The records must be returned word for word.

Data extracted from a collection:

==============================

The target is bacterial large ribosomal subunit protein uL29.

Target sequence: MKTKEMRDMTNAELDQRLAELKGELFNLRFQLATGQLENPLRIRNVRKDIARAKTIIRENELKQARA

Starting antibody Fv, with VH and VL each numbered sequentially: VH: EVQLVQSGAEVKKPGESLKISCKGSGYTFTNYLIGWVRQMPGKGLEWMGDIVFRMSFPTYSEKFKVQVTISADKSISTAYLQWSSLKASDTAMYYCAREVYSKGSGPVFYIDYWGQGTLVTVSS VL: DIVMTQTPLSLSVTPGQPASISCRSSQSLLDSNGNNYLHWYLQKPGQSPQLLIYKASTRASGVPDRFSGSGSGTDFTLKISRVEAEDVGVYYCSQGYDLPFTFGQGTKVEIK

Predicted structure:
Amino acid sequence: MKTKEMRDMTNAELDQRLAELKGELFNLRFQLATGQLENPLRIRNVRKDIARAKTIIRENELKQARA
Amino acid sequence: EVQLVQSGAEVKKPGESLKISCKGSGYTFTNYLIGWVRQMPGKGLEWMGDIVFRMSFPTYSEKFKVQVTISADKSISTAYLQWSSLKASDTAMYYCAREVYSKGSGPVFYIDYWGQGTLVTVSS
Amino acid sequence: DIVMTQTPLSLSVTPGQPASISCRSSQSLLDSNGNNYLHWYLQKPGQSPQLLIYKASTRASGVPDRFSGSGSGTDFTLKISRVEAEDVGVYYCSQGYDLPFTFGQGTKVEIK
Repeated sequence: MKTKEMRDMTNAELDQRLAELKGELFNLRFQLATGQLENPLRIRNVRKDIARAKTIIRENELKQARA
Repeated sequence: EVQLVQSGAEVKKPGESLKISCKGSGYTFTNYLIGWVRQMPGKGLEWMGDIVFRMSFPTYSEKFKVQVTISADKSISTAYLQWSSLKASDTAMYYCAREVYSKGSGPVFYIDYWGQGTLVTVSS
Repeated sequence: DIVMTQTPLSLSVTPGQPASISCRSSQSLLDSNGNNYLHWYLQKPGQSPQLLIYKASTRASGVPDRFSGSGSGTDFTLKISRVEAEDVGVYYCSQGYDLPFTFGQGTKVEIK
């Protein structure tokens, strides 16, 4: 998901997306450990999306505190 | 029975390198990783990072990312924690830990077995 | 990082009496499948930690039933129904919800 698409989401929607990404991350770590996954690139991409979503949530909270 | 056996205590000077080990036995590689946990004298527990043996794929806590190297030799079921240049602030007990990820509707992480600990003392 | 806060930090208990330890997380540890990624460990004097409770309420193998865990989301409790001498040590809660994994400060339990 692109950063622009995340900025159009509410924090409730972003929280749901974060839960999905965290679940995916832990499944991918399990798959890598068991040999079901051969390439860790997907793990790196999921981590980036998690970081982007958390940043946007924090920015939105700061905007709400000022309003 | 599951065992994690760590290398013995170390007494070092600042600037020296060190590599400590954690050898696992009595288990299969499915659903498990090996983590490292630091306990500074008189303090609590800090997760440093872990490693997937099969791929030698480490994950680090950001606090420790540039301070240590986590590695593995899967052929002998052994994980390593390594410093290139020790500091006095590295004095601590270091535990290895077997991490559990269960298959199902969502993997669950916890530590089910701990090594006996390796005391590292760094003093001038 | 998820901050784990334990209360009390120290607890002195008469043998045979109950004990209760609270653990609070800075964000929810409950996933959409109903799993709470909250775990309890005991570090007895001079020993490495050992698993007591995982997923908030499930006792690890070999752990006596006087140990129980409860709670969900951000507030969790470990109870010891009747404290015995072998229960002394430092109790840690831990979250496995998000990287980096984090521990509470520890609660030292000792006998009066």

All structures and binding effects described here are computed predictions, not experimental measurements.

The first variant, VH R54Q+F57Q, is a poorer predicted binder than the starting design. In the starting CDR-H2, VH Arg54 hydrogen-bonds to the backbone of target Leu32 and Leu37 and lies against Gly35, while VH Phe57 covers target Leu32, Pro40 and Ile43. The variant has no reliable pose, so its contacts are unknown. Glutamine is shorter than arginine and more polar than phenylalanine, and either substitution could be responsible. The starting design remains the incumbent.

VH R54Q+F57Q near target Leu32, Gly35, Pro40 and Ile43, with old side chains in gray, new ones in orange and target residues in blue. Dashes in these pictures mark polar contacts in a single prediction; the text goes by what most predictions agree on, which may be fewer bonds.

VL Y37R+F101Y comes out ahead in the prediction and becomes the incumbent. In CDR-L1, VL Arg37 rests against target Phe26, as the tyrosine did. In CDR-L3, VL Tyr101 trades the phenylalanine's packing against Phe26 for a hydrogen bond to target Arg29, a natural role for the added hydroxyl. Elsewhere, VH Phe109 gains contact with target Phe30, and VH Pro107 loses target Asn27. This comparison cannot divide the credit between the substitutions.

==============================

> Solution for this problem:
The target is bacterial large ribosomal subunit protein uL29.

Target sequence: MKTKEMRDMTNAELDQRLAELKGELFNLRFQLATGQLENPLRIRNVRKDIARAKTIIRENELKQARA

Starting antibody Fv, with VH and VL each numbered sequentially: VH: EVQLVQSGAEVKKPGESLKISCKGSGYTFTNYLIGWVRQMPGKGLEWMGDIVFRMSFPTYSEKFKVQVTISADKSISTAYLQWSSLKASDTAMYYCAREVYSKGSGPVFYIDYWGQGTLVTVSS VL: DIVMTQTPLSLSVTPGQPASISCRSSQSLLDSNGNNYLHWYLQKPGQSPQLLIYKASTRASGVPDRFSGSGSGTDFTLKISRVEAEDVGVYYCSQGYDLPFTFGQGTKVEIK

Predicted structure:
Amino acid sequence: MKTKEMRDMTNAELDQRLAELKGELFNLRFQLATGQLENPLRIRNVRKDIARAKTIIRENELKQARA
Amino acid sequence: EVQLVQSGAEVKKPGESLKISCKGSGYTFTNYLIGWVRQMPGKGLEWMGDIVFRMSFPTYSEKFKVQVTISADKSISTAYLQWSSLKASDTAMYYCAREVYSKGSGPVFYIDYWGQGTLVTVSS
Amino acid sequence: DIVMTQTPLSLSVTPGQPASISCRSSQSLLDSNGNNYLHWYLQKPGQSPQLLIYKASTRASGVPDRFSGSGSGTDFTLKISRVEAEDVGVYYCSQGYDLPFTFGQGTKVEIK
Repeated sequence: MKTKEMRDMTNAELDQRLAELKGELFNLRFQLATGQLENPLRIRNVRKDIARAKTIIRENELKQARA
Repeated sequence: EVQLVQSGAEVKKPGESLKISCKGSGYTFTNYLIGWVRQMPGKGLEWMGDIVFRMSFPTYSEKFKVQVTISADKSISTAYLQWSSLKASDTAMYYCAREVYSKGSGPVFYIDYWGQGTLVTVSS
Repeated sequence: DIVMTQTPLSLSVTPGQPASISCRSSQSLLDSNGNNYLHWYLQKPGQSPQLLIYKASTRASGVPDRFSGSGSGTDFTLKISRVEAEDVGVYYCSQGYDLPFTFGQGTKVEIK
């Protein structure tokens, strides 16, 4: 998901997306450990999306505190 | 029975390198990783990072990312924690830990077995 | 990082009496499948930690039933129904919800 698409989401929607990404991350770590996954690139991409979503949530909270 | 056996205590000077080990036995590689946990004298527990043996794929806590190297030799079921240049602030007990990820509707992480600990003392 | 806060930090208990330890997380540890990624460990004097409770309420193998865990989301409790001498040590809660994994400060339990 692109950063622009995340900025159009509410924090409730972003929280749901974060839960999905965290679940995916832990499944991918399990798959890598068991040999079901051969390439860790997907793990790196999921981590980036998690970081982007958390940043946007924090920015939105700061905007709400000022309003 | 599951065992994690760590290398013995170390007494070092600042600037020296060190590599400590954690050898696992009595288990299969499915659903498990090996983590490292630091306990500074008189303090609590800090997760440093872990490693997937099969791929030698480490994950680090950001606090420790540039301070240590986590590695593995899967052929002998052994994980390593390594410093290139020790500091006095590295004095601590270091535990290895077997991490559990269960298959199902969502993997669950916890530590089910701990090594006996390796005391590292760094003093001038 | 998820901050784990334990209360009390120290607890002195008469043998045979109950004990209760609270653990609070800075964000929810409950996933959409109903799993709470909250775990309890005991570090007895001079020993490495050992698993007591995982997923908030499930006792690890070999752990006596006087140990129980409860709670969900951000507030969790470990109870010891009747404290015995072998229960002394430092109790840690831990979250496995998000990287980096984090521990509470520890609660030292000792006998009066």

All structures and binding effects described here are computed predictions, not experimental measurements.

The first variant, VH R54Q+F57Q, is a poorer predicted binder than the starting design. In the starting CDR-H2, VH Arg54 hydrogen-bonds to the backbone of target Leu32 and Leu37 and lies against Gly35, while VH Phe57 covers target Leu32, Pro40 and Ile43. The variant has no reliable pose, so its contacts are unknown. Glutamine is shorter than arginine and more polar than phenylalanine, and either substitution could be responsible. The starting design remains the incumbent.

VH R54Q+F57Q near target Leu32, Gly35, Pro40 and Ile43, with old side chains in gray, new ones in orange and target residues in blue. Dashes in these pictures mark polar contacts in a single prediction; the text goes by what most predictions agree on, which may be fewer bonds.

VL Y37R+F101Y comes out ahead in the prediction and becomes the incumbent. In CDR-L1, VL Arg37 rests against target Phe26, as the tyrosine did. In CDR-L3, VL Tyr101 trades the phenylalanine's packing against Phe26 for a hydrogen bond to target Arg29, a natural role for the added hydroxyl. Elsewhere, VH Phe109 gains contact with target Phe30, and VH Pro107 loses target Asn27. This comparison cannot divide the credit between the substitutions.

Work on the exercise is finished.